Murphy’s story is his attempt to find a harmonious relationship between polar opposites. Maintaining a balance extends far beyond just amalgamating influences, something he takes into account both in the performance of his music and his views of it as a sustainable art form to outlast any single movement or well-hyped genre du jour.

Drawing from both his acoustic background and heavy involvement in the deep house and techno scene of Melbourne, Murphy describes his on-and-off devotion to these respective forms as playing a big role in the creation of his sound. “I had for so long been swapping between being obsessed with playing live and just playing with my guitar and singing my songs, working on the simplicity of just the guitar and the chords … then I would go through phases where I was obsessed with electronic music and production on the computer and all of the options and sounds that you can come up with.”

Murphy’s sound, while being an amalgamation of distinct and clear-cut influences, is difficult to describe. Calling it electronic doesn’t seem to cover all of its intricacies, particularly his stunning vocal abilities, and labelling it as alternative seems just as fruitless. This dilemma is clearly one not new to him, as he tells me with a laugh. “Well sooner or later I’m going to have to learn how to answer that question. I mean I call it soul, but I think that’s wishful thinking, but I’m still quite happy to keep calling it soul.”

Undoubtedly this ‘soulfulness’ is ever-present in Murphy’s music, the way his voice bleeds through the smooth electronic compositions, creating one of the most unique sounds of any current musician. Early attempts at labelling his own music by genre on Soundcloud only further reinforced Murphy’s definition of ‘soul’, although directly addressing an element that is sure to be key to much of his appeal. “For a while there I felt like I was either writing something that was smooth and sexy or really chilled out and it puts you to sleep, so I got this ‘sleep/sex’ thing started. I’m aware that they’re both not real genres, but maybe I should just say that: ‘sleep’ and ‘sex’, it’s a crossover between sleep and sex.” Whilst perhaps being a fairly ambiguous attempt at genre definition, it may also be the most accurate to describe a sound so new and appealing.

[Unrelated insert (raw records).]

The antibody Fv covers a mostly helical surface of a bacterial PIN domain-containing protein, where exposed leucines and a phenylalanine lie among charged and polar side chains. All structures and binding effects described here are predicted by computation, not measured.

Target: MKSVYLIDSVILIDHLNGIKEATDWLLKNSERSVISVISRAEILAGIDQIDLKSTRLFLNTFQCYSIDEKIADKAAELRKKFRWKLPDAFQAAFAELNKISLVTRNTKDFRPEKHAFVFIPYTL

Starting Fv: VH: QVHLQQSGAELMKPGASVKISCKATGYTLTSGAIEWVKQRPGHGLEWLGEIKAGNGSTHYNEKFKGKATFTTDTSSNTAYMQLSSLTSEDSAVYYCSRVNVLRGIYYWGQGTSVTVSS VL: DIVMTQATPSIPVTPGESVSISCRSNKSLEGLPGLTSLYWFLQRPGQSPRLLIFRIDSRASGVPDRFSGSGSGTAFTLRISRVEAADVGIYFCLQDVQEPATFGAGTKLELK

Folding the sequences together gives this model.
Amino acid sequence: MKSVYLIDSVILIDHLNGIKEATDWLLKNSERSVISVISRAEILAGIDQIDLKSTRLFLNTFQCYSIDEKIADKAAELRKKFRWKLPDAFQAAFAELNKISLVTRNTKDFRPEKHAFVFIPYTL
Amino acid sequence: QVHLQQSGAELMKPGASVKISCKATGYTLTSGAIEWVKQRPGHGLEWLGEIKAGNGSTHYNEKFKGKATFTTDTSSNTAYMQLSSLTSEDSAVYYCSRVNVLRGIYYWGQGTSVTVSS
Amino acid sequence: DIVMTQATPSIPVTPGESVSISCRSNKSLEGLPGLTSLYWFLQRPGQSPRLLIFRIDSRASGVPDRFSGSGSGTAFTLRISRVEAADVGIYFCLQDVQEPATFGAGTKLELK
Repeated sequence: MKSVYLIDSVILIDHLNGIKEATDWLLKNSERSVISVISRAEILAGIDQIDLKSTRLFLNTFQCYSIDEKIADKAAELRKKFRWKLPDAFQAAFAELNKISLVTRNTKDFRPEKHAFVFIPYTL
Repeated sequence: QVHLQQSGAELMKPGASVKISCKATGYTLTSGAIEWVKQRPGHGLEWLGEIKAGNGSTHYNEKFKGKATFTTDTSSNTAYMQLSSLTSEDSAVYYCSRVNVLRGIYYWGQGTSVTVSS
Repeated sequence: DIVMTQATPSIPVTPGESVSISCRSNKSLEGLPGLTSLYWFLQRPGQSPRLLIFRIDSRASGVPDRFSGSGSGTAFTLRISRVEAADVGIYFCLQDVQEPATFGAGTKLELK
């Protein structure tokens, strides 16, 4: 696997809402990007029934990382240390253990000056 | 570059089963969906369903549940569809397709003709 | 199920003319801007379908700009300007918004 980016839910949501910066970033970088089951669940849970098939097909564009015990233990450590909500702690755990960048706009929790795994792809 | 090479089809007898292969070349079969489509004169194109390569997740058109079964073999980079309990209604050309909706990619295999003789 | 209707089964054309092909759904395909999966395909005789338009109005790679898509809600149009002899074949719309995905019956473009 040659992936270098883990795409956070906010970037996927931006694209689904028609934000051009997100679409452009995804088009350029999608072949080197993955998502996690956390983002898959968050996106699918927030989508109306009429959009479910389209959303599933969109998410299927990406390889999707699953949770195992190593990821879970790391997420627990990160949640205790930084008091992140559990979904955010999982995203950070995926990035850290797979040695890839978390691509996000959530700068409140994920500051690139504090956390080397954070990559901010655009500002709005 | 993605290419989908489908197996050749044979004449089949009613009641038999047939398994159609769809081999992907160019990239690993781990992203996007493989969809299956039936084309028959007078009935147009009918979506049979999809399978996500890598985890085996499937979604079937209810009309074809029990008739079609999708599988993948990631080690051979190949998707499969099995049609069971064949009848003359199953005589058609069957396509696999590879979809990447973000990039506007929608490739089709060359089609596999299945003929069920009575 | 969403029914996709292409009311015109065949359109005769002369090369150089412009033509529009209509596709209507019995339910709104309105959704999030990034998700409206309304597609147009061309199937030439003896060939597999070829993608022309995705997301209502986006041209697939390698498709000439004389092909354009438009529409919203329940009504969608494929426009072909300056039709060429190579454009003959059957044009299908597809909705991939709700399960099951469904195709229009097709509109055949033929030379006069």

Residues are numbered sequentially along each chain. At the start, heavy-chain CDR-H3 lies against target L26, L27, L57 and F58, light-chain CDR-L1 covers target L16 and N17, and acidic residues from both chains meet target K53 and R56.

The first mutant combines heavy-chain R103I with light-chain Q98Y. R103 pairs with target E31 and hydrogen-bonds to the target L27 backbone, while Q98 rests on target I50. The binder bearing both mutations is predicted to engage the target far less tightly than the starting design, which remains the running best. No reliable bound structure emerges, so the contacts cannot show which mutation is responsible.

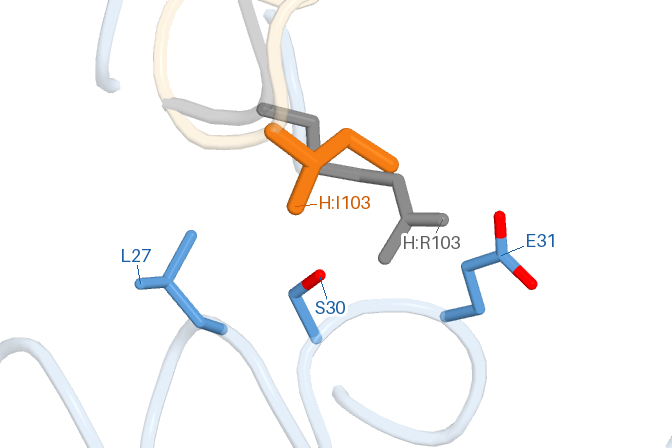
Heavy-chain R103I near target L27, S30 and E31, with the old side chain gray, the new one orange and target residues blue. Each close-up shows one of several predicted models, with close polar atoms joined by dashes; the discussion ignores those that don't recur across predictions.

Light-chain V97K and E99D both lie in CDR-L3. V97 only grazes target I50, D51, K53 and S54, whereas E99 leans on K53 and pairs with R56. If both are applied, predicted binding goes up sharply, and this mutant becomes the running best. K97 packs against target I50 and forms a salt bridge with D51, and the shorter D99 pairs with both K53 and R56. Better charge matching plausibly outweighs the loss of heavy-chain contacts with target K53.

The song that kick-started his musical career as Chet Faker, the famous cover of the ’90s R&B jam ‘No Diggity’ by Blackstreet, may be responsible for both the shaping of his music and the way in which it is both perceived and received by the listener. “I played this bar in Melbourne and I got home at about 3:33 am, I’d had too many Red Bulls or too much soft drink, so I was kind of buzzing.” He introduces the story as one that he has had to tell countless times, but still with a reminiscent interest. “I just basically sat there and wrote it from scratch in about four hours. I did the whole beat first, and it wasn’t like ‘I’m going to do a cover of No Diggity’, I was just working on a beat. Then I finished the beat and it was there, but I was delirious and so wasn’t really paying any attention to the fact that I didn’t want to put any vocals onto it, I was just doing, I was thinking about. ‘No Diggity’ was kind of stuck in my head and I just started singing that, and it sat on top of the beat really well.”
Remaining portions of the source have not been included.